Keeping news brief and direct could be easier if we think of the Web as the primary product – not in terms of revenue, of course, but order of publication. Mindy McAdams riffs on this theme, pointing out that some newspapers have taken this approach. The Spokesman-Review is among them, but we may only see three to four “Web first” stories on a given weekday. A lot of sports and weekend stories fall through the cracks because of staff limitations. In general, I imagine larger metro papers have an edge in this department.

Hey folks, I’m on the front lines in this battle to keep newspapers relevant and afloat. I’m in a position to try new things in terms of story presentation online — or at least run them up the flagpole — and I recognize that we need to keep refining our craft.
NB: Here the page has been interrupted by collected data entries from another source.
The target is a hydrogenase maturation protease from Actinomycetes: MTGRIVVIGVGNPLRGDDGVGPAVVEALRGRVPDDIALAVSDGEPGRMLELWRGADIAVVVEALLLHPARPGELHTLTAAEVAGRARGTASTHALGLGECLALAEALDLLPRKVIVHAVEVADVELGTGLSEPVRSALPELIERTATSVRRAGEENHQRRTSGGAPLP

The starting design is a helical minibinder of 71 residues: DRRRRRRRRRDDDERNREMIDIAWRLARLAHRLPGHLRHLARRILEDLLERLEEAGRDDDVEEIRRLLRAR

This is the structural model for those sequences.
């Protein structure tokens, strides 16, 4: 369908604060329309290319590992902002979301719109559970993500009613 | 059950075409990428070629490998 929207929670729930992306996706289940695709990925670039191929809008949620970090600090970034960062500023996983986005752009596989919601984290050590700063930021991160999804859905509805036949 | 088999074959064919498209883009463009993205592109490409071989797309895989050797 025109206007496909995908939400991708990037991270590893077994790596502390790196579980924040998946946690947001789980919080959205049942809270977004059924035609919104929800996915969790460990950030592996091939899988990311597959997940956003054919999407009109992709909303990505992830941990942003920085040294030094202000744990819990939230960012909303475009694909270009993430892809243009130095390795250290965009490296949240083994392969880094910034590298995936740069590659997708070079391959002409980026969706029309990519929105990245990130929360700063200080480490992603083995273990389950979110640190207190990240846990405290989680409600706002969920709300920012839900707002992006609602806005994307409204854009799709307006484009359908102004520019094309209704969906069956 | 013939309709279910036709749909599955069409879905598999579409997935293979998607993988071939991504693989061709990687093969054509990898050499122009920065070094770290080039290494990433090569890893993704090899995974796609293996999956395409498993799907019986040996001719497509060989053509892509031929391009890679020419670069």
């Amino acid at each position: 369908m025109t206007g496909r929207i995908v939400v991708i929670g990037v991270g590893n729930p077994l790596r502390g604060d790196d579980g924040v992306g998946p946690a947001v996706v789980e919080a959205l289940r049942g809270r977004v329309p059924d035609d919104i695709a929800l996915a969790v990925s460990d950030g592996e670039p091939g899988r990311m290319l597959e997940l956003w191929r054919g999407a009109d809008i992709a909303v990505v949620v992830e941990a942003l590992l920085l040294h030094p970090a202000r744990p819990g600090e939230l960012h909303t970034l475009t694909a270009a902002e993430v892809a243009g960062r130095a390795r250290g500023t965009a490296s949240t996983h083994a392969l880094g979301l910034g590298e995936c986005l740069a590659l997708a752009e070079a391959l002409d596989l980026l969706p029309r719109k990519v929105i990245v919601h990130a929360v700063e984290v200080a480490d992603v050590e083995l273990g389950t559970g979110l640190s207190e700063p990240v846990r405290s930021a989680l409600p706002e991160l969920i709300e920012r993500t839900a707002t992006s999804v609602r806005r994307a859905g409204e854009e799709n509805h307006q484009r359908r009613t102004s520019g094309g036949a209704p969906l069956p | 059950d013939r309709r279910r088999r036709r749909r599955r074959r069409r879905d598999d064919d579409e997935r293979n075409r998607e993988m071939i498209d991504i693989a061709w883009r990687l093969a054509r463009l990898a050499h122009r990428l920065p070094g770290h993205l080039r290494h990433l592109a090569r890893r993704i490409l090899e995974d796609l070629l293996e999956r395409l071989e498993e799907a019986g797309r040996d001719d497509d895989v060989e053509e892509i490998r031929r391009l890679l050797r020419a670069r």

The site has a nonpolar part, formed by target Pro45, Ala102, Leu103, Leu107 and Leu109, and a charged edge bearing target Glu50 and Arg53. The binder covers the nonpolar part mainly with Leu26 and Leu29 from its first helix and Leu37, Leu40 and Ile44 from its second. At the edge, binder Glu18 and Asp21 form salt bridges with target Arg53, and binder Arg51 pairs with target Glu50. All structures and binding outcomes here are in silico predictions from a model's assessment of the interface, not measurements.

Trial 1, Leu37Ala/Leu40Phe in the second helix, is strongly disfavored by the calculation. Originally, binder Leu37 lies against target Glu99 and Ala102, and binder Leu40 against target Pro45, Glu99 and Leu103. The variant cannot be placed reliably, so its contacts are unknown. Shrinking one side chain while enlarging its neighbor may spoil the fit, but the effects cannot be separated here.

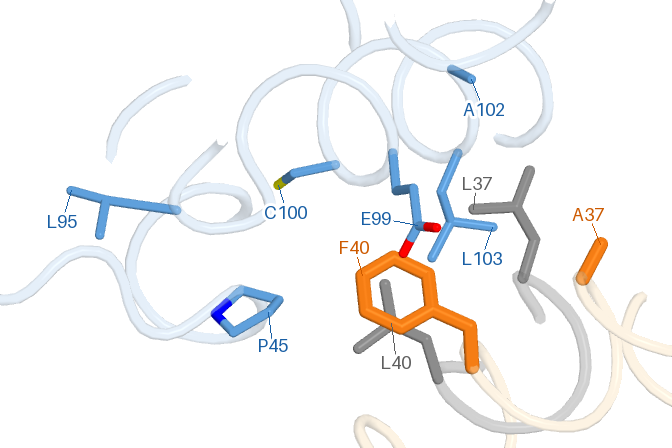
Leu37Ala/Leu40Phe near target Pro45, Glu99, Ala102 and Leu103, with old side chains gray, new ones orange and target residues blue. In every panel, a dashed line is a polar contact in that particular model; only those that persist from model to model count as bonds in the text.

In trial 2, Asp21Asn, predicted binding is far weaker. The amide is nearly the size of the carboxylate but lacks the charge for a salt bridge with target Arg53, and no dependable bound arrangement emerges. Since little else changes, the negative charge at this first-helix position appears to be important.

If you’ve got a brilliant idea or even a simple gripe that could spark one, please jot it here for the love of the First Amendment and good of your favorite watchdogs and newshounds.


Google Maps, the ocean world and multimedia

Not the actual ocean, but just as salty.

Journerdism once again steered me to an interesting item, this time about Google getting the itch to map the terrain under Earth’s oceans.

I’ve always been fascinated with all things oceanic. The geek in me hopes Google Ocean happens just so I can mess around with it. But this item also got me thinking about the potential for integrating this technology with other media. Granted, as a journalist in the Inland Northwest, Google Ocean wouldn’t lend itself to our coverage as well as Google Streetview has with, for example, business reporter Parker Howell’s blog covering growth and development, Here’s the Dirt.

But I hope bigger media outlets, especially magazines and documentary filmmakers, let their imaginations run with the possibilities. Imagine visiting nationalgeographic.com, reading a story about weird deep-sea creatures like this guy, then being able to zoom around the canyons where it lives via Google Maps. An incredibly rich layer of information.

Or imagine an interactive Web component accompanying the BBC’s breathtaking series “The Blue Planet.” You could navigate the programs as a series of clips such as the one below geocoded to corresponding undersea locations. Or track the migration of featured species.

I’m sure I’m only scratching the surface of potential applications. Any more great ones out there?